* **What the task asks**: In the entries below, find the line containing "Colleague: It weakens" and the line containing "Predicted complex (target, then". Copy those two lines and everything between them exactly, without the pictures.

**********

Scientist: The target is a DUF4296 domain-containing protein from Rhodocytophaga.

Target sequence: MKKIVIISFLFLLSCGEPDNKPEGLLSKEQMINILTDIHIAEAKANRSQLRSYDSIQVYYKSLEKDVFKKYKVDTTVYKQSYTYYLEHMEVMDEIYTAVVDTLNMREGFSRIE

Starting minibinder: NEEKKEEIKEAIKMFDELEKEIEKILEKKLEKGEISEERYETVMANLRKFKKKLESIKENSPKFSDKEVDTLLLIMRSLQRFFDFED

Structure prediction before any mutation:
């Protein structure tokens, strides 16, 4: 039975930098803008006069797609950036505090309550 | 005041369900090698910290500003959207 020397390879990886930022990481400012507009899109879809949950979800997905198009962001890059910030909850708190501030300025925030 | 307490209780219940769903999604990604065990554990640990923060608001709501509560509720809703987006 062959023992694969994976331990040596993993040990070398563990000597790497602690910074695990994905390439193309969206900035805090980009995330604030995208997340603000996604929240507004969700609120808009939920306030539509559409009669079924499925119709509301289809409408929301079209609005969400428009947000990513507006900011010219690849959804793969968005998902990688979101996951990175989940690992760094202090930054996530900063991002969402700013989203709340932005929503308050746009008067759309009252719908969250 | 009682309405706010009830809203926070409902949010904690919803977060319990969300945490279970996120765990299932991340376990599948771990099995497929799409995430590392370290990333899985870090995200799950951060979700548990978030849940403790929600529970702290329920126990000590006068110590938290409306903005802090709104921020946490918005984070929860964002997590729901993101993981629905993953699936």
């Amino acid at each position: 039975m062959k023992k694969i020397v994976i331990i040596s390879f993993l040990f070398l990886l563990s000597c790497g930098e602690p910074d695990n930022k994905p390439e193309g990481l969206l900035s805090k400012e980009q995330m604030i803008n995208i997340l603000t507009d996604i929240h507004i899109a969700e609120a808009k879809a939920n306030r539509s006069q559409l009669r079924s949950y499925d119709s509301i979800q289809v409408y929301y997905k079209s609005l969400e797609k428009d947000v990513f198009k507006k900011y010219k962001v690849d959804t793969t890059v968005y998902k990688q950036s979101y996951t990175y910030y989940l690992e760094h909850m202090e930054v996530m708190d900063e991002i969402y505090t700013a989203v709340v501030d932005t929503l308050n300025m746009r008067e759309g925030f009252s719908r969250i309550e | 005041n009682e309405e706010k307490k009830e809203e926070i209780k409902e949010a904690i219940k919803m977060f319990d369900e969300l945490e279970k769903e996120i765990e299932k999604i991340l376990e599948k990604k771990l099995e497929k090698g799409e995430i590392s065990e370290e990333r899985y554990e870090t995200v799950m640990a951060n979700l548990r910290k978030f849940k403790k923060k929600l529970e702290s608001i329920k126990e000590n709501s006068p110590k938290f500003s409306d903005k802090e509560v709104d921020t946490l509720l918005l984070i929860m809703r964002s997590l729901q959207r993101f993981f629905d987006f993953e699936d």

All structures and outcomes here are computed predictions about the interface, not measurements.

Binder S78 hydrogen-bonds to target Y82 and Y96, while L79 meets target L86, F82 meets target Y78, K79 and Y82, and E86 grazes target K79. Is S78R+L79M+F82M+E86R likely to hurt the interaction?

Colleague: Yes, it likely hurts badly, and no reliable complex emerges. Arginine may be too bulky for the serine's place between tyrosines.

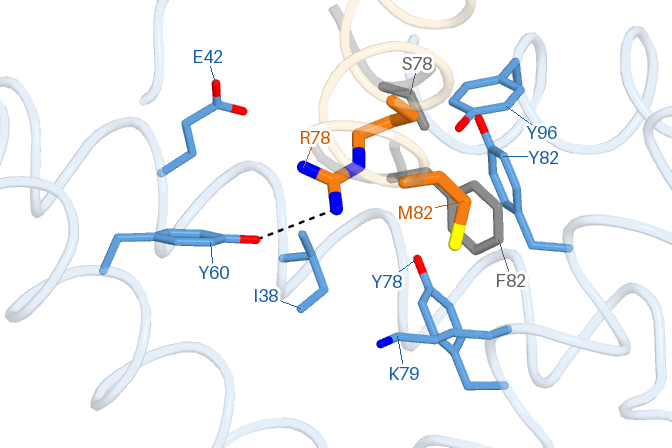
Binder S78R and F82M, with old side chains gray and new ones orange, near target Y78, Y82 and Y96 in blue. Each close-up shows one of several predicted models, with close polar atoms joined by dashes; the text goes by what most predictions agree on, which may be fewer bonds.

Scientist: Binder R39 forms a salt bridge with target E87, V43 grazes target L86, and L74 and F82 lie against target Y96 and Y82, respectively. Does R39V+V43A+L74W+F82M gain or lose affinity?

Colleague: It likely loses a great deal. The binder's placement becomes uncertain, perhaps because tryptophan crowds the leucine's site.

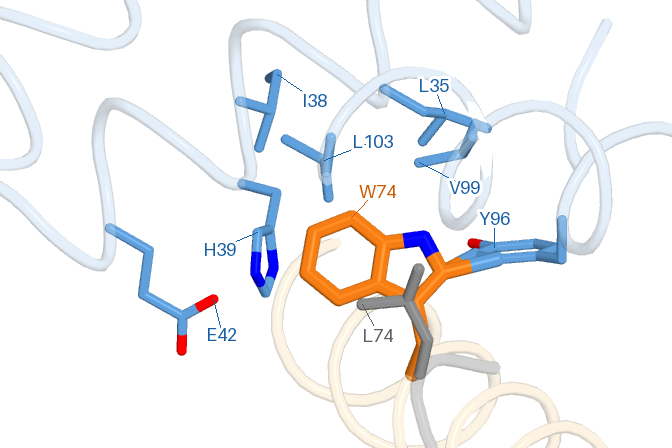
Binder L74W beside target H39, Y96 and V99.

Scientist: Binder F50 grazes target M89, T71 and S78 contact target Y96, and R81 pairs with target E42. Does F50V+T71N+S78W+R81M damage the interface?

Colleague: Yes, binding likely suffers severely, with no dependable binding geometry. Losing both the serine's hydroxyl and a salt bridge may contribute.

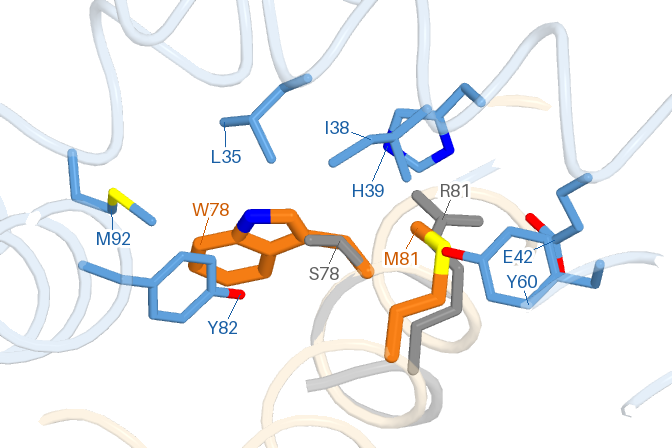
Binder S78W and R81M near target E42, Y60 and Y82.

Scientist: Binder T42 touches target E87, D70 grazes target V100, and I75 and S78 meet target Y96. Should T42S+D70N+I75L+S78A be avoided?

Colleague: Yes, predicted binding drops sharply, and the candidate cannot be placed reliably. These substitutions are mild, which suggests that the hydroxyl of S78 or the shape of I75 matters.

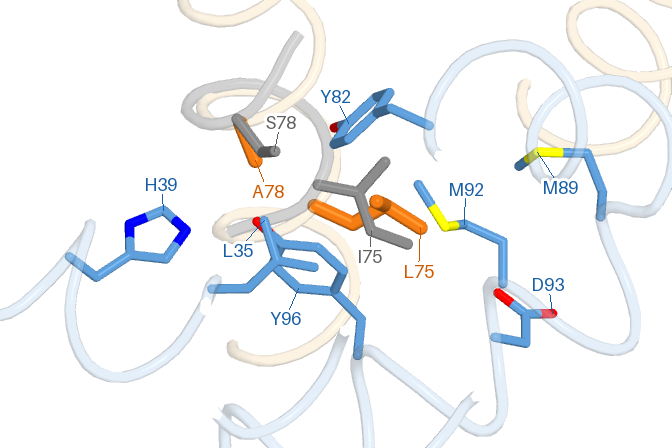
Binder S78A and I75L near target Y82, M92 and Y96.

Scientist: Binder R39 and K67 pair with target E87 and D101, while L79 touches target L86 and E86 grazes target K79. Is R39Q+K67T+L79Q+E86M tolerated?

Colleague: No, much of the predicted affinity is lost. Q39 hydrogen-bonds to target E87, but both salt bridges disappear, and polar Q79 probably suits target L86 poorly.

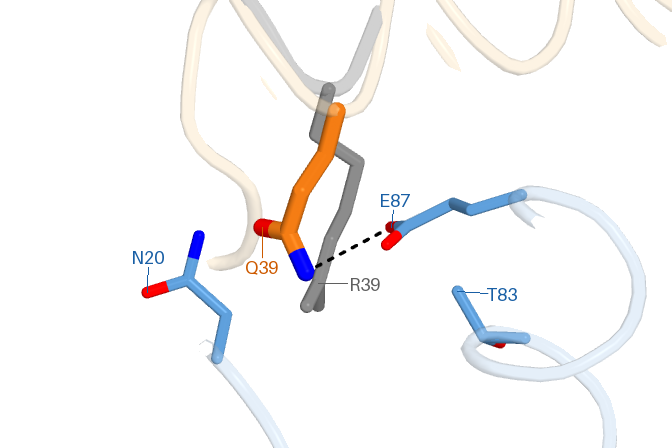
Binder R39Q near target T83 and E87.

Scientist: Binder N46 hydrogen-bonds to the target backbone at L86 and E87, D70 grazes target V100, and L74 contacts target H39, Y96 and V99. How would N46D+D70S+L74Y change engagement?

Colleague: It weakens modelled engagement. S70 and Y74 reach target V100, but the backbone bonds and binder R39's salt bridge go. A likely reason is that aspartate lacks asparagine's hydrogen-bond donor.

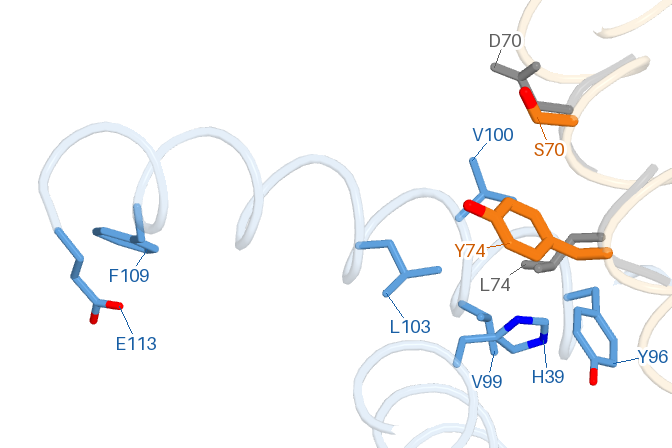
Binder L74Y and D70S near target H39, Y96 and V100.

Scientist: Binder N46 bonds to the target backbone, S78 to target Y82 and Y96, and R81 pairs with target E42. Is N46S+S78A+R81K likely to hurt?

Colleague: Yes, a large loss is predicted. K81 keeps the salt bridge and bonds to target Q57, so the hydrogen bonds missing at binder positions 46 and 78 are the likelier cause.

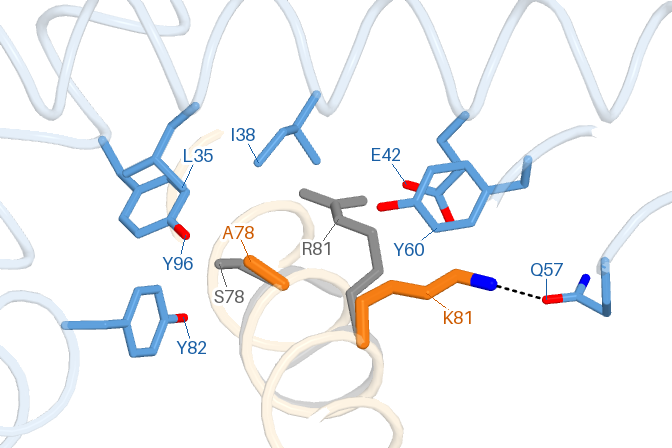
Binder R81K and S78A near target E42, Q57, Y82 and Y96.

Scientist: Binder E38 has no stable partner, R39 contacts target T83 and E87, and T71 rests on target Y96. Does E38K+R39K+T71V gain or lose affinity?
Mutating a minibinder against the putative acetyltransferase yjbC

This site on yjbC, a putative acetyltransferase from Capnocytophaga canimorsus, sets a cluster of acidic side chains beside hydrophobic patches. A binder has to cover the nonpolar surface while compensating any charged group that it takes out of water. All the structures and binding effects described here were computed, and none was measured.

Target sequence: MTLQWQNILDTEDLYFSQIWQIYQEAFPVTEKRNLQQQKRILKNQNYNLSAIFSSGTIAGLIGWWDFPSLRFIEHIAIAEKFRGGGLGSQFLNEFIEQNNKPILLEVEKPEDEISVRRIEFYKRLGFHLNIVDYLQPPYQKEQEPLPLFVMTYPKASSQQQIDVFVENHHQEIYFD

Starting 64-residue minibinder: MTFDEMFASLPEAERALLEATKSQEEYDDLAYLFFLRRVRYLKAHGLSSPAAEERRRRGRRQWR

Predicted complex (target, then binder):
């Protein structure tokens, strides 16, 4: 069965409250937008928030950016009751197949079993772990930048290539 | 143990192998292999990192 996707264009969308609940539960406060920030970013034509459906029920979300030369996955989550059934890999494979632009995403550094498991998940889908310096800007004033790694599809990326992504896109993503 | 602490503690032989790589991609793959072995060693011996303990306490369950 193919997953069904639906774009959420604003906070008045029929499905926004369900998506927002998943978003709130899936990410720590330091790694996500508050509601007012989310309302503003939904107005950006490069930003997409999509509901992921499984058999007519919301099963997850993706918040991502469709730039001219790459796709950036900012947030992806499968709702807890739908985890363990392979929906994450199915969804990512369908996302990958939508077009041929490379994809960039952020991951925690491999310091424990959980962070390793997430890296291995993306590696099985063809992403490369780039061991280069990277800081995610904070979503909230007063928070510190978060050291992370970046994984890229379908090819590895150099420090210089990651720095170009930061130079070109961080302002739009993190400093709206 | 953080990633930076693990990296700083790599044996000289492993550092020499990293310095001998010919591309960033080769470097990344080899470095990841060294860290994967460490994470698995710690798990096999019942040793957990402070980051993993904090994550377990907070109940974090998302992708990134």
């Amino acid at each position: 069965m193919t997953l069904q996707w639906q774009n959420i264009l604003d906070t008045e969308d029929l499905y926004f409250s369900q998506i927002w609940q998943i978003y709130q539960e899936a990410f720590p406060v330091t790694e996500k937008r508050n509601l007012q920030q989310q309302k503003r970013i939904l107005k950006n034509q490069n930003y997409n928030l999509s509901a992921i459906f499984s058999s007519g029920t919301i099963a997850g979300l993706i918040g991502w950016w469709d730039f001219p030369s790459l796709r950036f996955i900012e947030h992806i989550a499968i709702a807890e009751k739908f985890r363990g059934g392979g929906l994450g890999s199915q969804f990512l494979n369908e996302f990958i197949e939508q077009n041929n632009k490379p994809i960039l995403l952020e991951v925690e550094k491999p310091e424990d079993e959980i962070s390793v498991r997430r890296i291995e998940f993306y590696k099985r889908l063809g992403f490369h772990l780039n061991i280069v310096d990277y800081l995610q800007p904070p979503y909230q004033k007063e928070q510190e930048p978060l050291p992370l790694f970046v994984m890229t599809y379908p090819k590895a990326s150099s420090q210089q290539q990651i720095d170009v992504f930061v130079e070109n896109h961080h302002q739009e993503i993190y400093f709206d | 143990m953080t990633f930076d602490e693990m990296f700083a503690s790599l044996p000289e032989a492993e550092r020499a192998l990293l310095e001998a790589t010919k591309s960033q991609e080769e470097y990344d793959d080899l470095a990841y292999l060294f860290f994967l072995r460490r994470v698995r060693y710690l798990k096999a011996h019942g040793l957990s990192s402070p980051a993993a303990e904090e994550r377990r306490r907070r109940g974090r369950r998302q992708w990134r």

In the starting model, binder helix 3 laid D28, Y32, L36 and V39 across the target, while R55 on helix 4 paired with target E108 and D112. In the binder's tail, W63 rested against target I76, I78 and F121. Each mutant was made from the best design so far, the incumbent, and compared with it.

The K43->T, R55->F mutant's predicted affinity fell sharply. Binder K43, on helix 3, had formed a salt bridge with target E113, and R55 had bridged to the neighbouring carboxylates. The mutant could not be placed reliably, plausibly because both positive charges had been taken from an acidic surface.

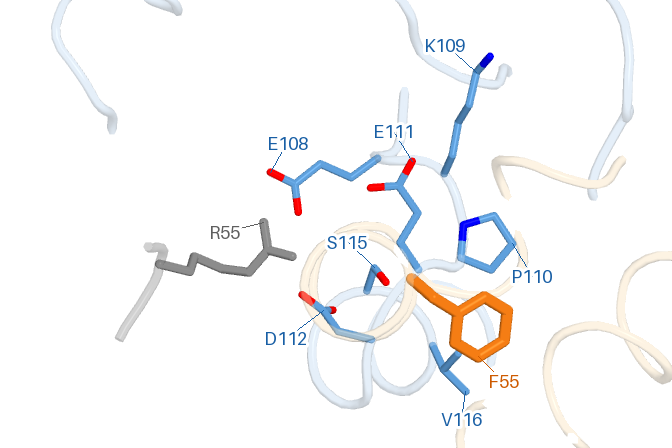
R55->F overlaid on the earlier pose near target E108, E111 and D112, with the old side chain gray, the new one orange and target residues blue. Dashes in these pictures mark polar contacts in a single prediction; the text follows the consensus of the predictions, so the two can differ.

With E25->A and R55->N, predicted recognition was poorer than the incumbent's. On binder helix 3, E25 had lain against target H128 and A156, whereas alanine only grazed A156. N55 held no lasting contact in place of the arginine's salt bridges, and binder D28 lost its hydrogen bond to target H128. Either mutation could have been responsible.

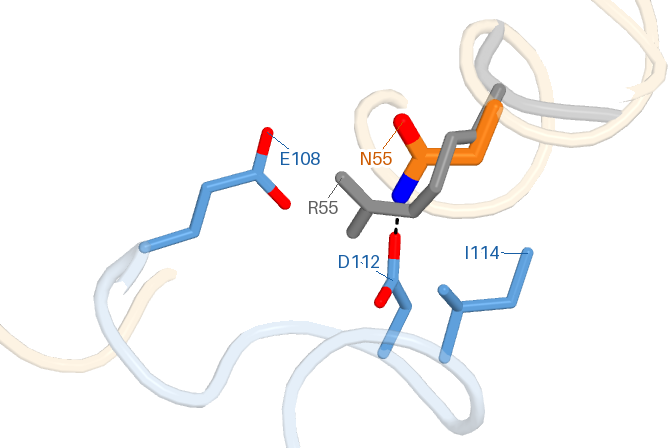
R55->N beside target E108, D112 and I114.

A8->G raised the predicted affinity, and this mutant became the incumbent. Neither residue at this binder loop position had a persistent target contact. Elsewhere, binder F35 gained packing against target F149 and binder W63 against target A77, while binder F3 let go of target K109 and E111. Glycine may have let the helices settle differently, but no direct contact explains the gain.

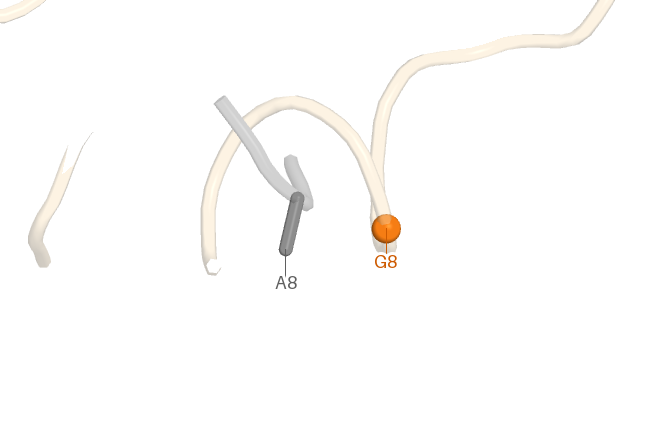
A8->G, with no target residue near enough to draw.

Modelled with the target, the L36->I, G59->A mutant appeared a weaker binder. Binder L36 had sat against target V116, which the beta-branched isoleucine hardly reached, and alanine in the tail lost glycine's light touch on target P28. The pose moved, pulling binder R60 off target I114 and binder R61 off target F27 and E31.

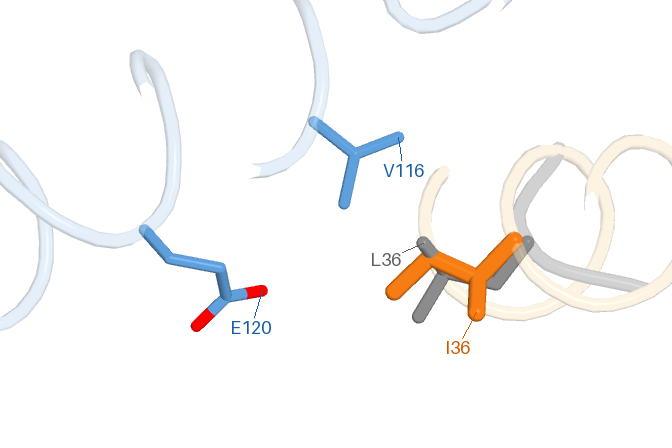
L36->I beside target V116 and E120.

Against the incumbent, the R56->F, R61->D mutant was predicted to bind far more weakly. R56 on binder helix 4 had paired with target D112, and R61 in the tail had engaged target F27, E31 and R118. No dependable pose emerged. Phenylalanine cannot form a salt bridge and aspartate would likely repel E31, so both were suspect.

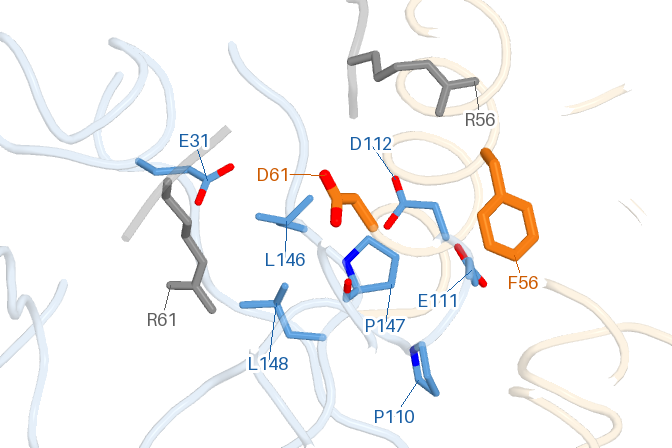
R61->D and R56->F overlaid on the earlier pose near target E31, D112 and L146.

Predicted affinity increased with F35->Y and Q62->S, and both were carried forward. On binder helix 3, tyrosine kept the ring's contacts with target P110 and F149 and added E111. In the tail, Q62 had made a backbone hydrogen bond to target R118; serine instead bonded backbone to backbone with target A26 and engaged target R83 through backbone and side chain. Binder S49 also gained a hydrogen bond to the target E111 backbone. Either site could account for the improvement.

**********

* **Answer to this exercise**:
Colleague: It weakens modelled engagement. S70 and Y74 reach target V100, but the backbone bonds and binder R39's salt bridge go. A likely reason is that aspartate lacks asparagine's hydrogen-bond donor.

Binder L74Y and D70S near target H39, Y96 and V100.

Scientist: Binder N46 bonds to the target backbone, S78 to target Y82 and Y96, and R81 pairs with target E42. Is N46S+S78A+R81K likely to hurt?

Colleague: Yes, a large loss is predicted. K81 keeps the salt bridge and bonds to target Q57, so the hydrogen bonds missing at binder positions 46 and 78 are the likelier cause.

Binder R81K and S78A near target E42, Q57, Y82 and Y96.

Scientist: Binder E38 has no stable partner, R39 contacts target T83 and E87, and T71 rests on target Y96. Does E38K+R39K+T71V gain or lose affinity?
Mutating a minibinder against the putative acetyltransferase yjbC

This site on yjbC, a putative acetyltransferase from Capnocytophaga canimorsus, sets a cluster of acidic side chains beside hydrophobic patches. A binder has to cover the nonpolar surface while compensating any charged group that it takes out of water. All the structures and binding effects described here were computed, and none was measured.

Target sequence: MTLQWQNILDTEDLYFSQIWQIYQEAFPVTEKRNLQQQKRILKNQNYNLSAIFSSGTIAGLIGWWDFPSLRFIEHIAIAEKFRGGGLGSQFLNEFIEQNNKPILLEVEKPEDEISVRRIEFYKRLGFHLNIVDYLQPPYQKEQEPLPLFVMTYPKASSQQQIDVFVENHHQEIYFD

Starting 64-residue minibinder: MTFDEMFASLPEAERALLEATKSQEEYDDLAYLFFLRRVRYLKAHGLSSPAAEERRRRGRRQWR

Predicted complex (target, then binder):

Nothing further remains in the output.